Layer-2 solutions such as Polygon Technology (MATIC), Offchain Labs (Arbitrum), Matter Labs (zkSync), OP Labs (Optimistic Ethereum), StarkWare (StarkEx), etc. might be the answer.
What are Layer-2 Solutions?
Layer-2 solutions are essentially scaling mechanisms for a Layer-1 protocol (think ETH), allowing for cheaper and faster transactions. So far popular Layer-2 solutions have been Polygon Technology, Optimism, and Loopring, and are generally adopted by users looking to mitigate Ethereum’s transaction costs and network congestion.
Most people who have transacted through Polygon, however, are actually transacting through a side-chain (e.g. Sandbox, Decentraland, QuickSwap users) rather than a true L2 solution (although Polygon’s suite of products offers these). The key difference between a sidechain and an L2 is that while bridge contracts on sidechains assume that transactions executed on the sidechain are valid, bridge contracts on L2s can verify transaction validity per ETH rules.

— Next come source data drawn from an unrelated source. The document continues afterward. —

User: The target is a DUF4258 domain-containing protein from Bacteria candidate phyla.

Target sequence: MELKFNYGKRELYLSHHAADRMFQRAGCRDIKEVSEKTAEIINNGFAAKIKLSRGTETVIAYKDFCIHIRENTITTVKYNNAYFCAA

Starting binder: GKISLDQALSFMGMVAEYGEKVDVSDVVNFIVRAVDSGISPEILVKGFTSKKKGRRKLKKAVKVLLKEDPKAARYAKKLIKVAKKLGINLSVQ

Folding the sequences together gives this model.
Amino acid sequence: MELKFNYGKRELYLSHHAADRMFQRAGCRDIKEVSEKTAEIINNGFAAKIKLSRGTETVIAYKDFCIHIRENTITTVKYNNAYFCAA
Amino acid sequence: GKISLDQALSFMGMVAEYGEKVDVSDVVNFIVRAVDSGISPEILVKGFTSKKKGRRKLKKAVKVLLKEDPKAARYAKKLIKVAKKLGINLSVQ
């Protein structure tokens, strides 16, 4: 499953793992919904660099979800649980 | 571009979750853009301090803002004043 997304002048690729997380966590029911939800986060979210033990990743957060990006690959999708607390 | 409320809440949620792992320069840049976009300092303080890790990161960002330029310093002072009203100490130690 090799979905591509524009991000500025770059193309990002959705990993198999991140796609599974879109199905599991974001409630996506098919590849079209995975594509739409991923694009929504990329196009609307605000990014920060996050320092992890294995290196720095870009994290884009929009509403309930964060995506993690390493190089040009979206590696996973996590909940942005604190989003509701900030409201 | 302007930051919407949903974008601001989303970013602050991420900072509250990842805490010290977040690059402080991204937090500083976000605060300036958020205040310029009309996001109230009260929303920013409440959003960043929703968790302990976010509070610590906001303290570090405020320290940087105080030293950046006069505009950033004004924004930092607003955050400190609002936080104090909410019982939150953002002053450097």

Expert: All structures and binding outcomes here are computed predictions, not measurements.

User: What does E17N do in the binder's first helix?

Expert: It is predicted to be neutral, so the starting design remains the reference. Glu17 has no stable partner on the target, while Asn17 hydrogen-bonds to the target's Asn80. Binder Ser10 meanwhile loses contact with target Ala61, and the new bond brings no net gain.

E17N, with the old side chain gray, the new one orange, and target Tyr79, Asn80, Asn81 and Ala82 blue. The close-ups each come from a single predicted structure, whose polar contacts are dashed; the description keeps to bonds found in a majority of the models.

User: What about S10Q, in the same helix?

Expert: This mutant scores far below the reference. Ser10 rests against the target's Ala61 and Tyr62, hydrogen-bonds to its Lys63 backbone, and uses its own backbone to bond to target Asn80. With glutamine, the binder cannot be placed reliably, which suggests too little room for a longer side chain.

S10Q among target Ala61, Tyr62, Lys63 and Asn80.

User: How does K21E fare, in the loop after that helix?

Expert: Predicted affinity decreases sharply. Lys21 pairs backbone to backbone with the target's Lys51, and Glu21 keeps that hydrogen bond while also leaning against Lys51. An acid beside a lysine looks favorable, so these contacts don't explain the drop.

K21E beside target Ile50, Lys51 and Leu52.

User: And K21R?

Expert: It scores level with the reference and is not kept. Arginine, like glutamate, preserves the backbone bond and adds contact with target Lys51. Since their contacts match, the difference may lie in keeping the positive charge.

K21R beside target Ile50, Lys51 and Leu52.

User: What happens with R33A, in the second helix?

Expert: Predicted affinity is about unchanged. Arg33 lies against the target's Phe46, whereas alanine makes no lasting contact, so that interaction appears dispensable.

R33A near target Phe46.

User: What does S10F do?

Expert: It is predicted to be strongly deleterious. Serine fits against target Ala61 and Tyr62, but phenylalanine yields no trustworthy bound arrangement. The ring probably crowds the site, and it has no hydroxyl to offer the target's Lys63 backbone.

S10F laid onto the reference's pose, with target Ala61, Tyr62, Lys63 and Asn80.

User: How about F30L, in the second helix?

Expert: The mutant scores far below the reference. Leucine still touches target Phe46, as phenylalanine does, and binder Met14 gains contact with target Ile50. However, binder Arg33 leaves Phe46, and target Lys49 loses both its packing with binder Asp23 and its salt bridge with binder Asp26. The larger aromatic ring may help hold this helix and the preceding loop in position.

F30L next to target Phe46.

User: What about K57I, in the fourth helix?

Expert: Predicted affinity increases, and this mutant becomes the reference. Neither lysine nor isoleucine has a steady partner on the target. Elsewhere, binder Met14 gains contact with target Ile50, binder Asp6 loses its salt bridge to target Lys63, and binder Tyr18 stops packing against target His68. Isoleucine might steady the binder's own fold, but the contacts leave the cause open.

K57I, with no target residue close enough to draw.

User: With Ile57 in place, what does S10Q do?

Layer 2 solutions are essentially a method whereby many transactions are (performed off the main-chain) rolled into a single bundle, and the bundle’s validity is then communicated to the L1 protocol. This significantly reduces the number of transactions the network has to process. Although most L2 solutions work by offloading transaction execution off the main-chain (Ethereum), the ways in which they are implemented vary — 1) Zero Knowledge Rollups, 2) Optimistic Rollups, 3) Validium/Plasma. The key difference between Rollups and Validium/Plasma is that the latter also offload data availability (in addition to transaction execution) from the underlying L1 platforms. While this can be valuable for protecting data privacy, the data stored off-chain does not have the same security framework as the underlying L1 protocol and can also create issues if the data goes offline.
Types of Rollups: Zero-Knowledge vs Optimism?
Optimistic Rollups (OPs) such as Arbitrum and Optimism work under the assumption that all transactions are valid and provide a one-week period to challenge that assumption, leading to delay in moving funds off-bridge. The data underlying the transaction bundles are kept on-chain and public.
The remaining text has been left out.